> **Task brief**
Copy the entries below verbatim, omitting any pictures they contain.
[[ Provided information open ]]
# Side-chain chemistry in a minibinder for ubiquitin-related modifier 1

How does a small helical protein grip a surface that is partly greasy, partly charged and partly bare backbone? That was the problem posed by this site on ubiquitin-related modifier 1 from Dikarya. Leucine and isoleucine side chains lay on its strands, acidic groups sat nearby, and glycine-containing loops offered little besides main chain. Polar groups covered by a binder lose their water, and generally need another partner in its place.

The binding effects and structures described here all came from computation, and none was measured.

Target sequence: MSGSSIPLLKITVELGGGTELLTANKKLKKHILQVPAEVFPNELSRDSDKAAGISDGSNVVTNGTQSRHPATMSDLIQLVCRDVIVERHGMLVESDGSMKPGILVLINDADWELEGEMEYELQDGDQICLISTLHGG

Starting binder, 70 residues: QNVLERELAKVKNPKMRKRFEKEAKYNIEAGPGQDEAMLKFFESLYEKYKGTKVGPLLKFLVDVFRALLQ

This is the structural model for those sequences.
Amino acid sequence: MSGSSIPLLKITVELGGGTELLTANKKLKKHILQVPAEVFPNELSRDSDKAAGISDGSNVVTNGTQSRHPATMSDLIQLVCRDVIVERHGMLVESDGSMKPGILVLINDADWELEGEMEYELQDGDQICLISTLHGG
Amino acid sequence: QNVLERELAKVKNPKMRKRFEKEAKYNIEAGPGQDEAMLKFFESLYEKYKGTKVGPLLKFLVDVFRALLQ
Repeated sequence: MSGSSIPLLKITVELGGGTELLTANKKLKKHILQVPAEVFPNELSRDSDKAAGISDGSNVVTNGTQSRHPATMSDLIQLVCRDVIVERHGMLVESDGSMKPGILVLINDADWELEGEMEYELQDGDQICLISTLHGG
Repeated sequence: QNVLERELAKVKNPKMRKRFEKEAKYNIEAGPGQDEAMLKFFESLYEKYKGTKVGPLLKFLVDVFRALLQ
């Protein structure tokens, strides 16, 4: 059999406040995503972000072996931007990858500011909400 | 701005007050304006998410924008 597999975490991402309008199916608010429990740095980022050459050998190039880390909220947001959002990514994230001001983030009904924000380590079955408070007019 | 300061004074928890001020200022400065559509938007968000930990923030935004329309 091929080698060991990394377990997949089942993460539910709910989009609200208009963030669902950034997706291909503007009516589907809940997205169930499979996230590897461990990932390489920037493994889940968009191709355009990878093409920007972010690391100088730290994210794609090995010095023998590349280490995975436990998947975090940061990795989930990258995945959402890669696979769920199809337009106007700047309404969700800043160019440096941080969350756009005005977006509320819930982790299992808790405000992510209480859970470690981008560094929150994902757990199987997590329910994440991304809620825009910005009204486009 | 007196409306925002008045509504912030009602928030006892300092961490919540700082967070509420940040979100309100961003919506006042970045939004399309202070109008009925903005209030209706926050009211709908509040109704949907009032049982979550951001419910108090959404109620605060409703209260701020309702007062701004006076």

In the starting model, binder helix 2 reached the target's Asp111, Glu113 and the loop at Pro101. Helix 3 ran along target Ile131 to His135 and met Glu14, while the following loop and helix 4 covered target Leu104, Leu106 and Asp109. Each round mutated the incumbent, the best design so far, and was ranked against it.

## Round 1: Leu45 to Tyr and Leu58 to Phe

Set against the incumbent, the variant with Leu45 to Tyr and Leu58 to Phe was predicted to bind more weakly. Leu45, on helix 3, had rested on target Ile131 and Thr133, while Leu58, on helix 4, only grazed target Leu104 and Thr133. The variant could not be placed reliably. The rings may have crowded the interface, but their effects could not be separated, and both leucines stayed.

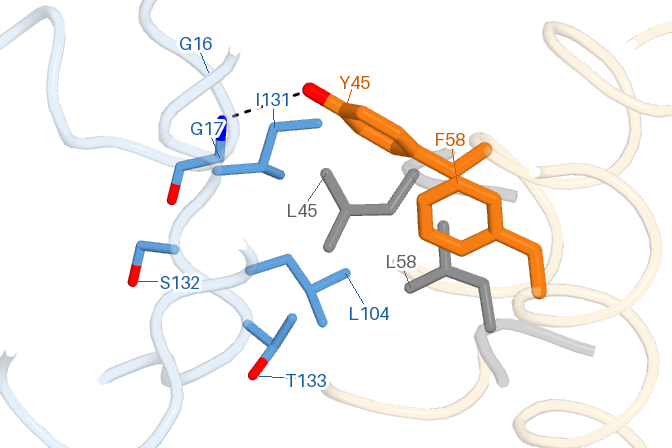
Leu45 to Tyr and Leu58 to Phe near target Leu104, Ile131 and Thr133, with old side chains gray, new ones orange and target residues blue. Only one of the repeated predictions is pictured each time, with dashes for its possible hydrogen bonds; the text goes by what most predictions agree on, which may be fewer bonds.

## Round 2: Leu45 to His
[[ Provided information closed ]]
> **Written reply**
# Side-chain chemistry in a minibinder for ubiquitin-related modifier 1

How does a small helical protein grip a surface that is partly greasy, partly charged and partly bare backbone? That was the problem posed by this site on ubiquitin-related modifier 1 from Dikarya. Leucine and isoleucine side chains lay on its strands, acidic groups sat nearby, and glycine-containing loops offered little besides main chain. Polar groups covered by a binder lose their water, and generally need another partner in its place.

The binding effects and structures described here all came from computation, and none was measured.

Target sequence: MSGSSIPLLKITVELGGGTELLTANKKLKKHILQVPAEVFPNELSRDSDKAAGISDGSNVVTNGTQSRHPATMSDLIQLVCRDVIVERHGMLVESDGSMKPGILVLINDADWELEGEMEYELQDGDQICLISTLHGG

Starting binder, 70 residues: QNVLERELAKVKNPKMRKRFEKEAKYNIEAGPGQDEAMLKFFESLYEKYKGTKVGPLLKFLVDVFRALLQ

This is the structural model for those sequences.
Amino acid sequence: MSGSSIPLLKITVELGGGTELLTANKKLKKHILQVPAEVFPNELSRDSDKAAGISDGSNVVTNGTQSRHPATMSDLIQLVCRDVIVERHGMLVESDGSMKPGILVLINDADWELEGEMEYELQDGDQICLISTLHGG
Amino acid sequence: QNVLERELAKVKNPKMRKRFEKEAKYNIEAGPGQDEAMLKFFESLYEKYKGTKVGPLLKFLVDVFRALLQ
Repeated sequence: MSGSSIPLLKITVELGGGTELLTANKKLKKHILQVPAEVFPNELSRDSDKAAGISDGSNVVTNGTQSRHPATMSDLIQLVCRDVIVERHGMLVESDGSMKPGILVLINDADWELEGEMEYELQDGDQICLISTLHGG
Repeated sequence: QNVLERELAKVKNPKMRKRFEKEAKYNIEAGPGQDEAMLKFFESLYEKYKGTKVGPLLKFLVDVFRALLQ
């Protein structure tokens, strides 16, 4: 059999406040995503972000072996931007990858500011909400 | 701005007050304006998410924008 597999975490991402309008199916608010429990740095980022050459050998190039880390909220947001959002990514994230001001983030009904924000380590079955408070007019 | 300061004074928890001020200022400065559509938007968000930990923030935004329309 091929080698060991990394377990997949089942993460539910709910989009609200208009963030669902950034997706291909503007009516589907809940997205169930499979996230590897461990990932390489920037493994889940968009191709355009990878093409920007972010690391100088730290994210794609090995010095023998590349280490995975436990998947975090940061990795989930990258995945959402890669696979769920199809337009106007700047309404969700800043160019440096941080969350756009005005977006509320819930982790299992808790405000992510209480859970470690981008560094929150994902757990199987997590329910994440991304809620825009910005009204486009 | 007196409306925002008045509504912030009602928030006892300092961490919540700082967070509420940040979100309100961003919506006042970045939004399309202070109008009925903005209030209706926050009211709908509040109704949907009032049982979550951001419910108090959404109620605060409703209260701020309702007062701004006076």

In the starting model, binder helix 2 reached the target's Asp111, Glu113 and the loop at Pro101. Helix 3 ran along target Ile131 to His135 and met Glu14, while the following loop and helix 4 covered target Leu104, Leu106 and Asp109. Each round mutated the incumbent, the best design so far, and was ranked against it.

## Round 1: Leu45 to Tyr and Leu58 to Phe

Set against the incumbent, the variant with Leu45 to Tyr and Leu58 to Phe was predicted to bind more weakly. Leu45, on helix 3, had rested on target Ile131 and Thr133, while Leu58, on helix 4, only grazed target Leu104 and Thr133. The variant could not be placed reliably. The rings may have crowded the interface, but their effects could not be separated, and both leucines stayed.

Leu45 to Tyr and Leu58 to Phe near target Leu104, Ile131 and Thr133, with old side chains gray, new ones orange and target residues blue. Only one of the repeated predictions is pictured each time, with dashes for its possible hydrogen bonds; the text goes by what most predictions agree on, which may be fewer bonds.

## Round 2: Leu45 to His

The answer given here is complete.